As 2006 wound down, the editorial board of Student Life followed the lead of millions of others, and made New Years’ resolutions. Student Life’s resolutions, however, had a fairly predictable twist. They were concerned solely with Wash. U., and changes that should happen this semester. Here they are:

 Lose weight. It may have been a freak occurrence, but the University needs to admit fewer incoming freshmen next year than they did this year. Upperclassmen should not be forced out of the housing that they had already been granted just to make room for freshmen. It would also help increase the University’s ranking, which always seems to be of the utmost importance, by making the University more selective. Let Wheeler become a sophomore dorm again next year.

 Manage money better. The second half of meal plans are now available for students to use. But even though they paid for these points at the beginning of the academic year, these points were off-limits first semester, and anyone who ran out of points had to buy more. There are administrative benefits to splitting up the meal points by semester, such as for students going abroad, but can’t students be able to dip into their second semester points first semester?

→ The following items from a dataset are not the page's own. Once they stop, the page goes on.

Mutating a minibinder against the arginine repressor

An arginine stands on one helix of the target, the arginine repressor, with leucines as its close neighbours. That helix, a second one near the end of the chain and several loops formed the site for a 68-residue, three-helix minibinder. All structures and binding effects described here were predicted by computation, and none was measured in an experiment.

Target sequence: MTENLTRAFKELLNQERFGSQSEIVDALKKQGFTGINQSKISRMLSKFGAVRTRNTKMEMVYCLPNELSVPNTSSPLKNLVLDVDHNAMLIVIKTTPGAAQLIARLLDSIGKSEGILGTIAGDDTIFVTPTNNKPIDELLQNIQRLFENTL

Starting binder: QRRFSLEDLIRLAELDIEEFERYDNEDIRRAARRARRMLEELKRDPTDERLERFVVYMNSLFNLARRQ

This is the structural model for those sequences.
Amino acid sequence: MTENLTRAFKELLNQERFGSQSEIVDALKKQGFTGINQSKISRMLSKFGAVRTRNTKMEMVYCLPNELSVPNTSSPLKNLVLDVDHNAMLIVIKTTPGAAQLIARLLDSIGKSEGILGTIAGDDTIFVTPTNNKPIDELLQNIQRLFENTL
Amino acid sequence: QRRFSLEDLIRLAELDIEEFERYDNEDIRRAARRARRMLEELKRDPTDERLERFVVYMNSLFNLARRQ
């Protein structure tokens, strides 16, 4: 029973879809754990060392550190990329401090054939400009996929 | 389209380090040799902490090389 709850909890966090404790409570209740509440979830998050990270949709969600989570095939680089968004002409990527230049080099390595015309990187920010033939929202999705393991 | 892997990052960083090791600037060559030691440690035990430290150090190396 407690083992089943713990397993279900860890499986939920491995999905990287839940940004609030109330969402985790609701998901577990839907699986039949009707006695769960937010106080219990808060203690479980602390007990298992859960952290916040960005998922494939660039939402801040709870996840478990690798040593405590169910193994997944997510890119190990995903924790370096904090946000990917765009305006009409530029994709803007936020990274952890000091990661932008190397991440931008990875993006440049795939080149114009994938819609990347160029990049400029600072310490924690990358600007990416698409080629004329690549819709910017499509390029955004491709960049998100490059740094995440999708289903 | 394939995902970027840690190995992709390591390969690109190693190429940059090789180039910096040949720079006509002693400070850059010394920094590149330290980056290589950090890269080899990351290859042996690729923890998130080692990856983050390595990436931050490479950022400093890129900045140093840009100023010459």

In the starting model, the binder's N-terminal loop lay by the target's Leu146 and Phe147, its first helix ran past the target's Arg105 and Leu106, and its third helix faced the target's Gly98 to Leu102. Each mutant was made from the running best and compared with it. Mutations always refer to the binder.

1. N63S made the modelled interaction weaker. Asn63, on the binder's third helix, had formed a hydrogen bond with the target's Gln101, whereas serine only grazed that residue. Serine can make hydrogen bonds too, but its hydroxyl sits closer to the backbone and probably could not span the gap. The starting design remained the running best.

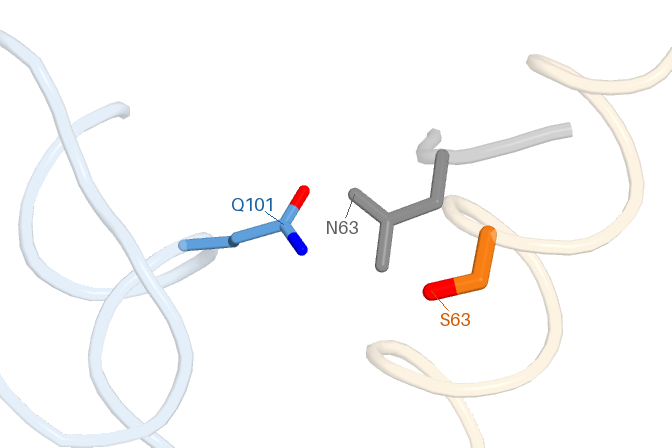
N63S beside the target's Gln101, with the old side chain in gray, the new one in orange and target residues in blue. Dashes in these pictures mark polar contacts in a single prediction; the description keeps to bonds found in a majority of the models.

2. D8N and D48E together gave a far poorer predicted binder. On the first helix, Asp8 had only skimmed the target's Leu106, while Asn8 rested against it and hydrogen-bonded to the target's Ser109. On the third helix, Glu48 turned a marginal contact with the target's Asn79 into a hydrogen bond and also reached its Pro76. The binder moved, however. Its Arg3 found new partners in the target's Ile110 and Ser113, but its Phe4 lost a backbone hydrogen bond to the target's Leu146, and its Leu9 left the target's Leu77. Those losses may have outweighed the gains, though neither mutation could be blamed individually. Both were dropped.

 Eat better. Frankly, the new Latino Grill in Mallinckrodt is just disappointing. And the Asian station isn’t much better. When students filled out surveys saying that they wanted Asian food in Mallinckrodt, many thought a different fast food place would be coming in to replace Taco Bell instead of simply another Bon App‚tit location. Make the wishes of those students come true, and bring a new fast food place, which students already like, to the Mallinckrodt food court.

 Don’t embarrass yourself in public. We’re just going to pretend that the rapping thank yous made by administrators uploaded on YouTube for those who filled out course evaluations never happened.

 Be prepared. After last semester’s snowstorm, the University was not able to salt walkways to class adequately. Fortunately, remnants of the most recent ice storm were all but gone by the beginning of classes this semester, but the University’s response to ice storms must be improved.

 Be upfront with your significant other. Time and time again, finals are moved midsemester, and students who had planned out their final schedule before get stuck with having an inordinate amount of work piled up for just a couple of days, often without the benefit of a reading week. Professors should set the final date at the beginning of the semester, and keep that date.

There you have it, our 2007 resolutions. Oh yeah, we wouldn’t mind fewer gigantic holes on campus as well. Happy New Years!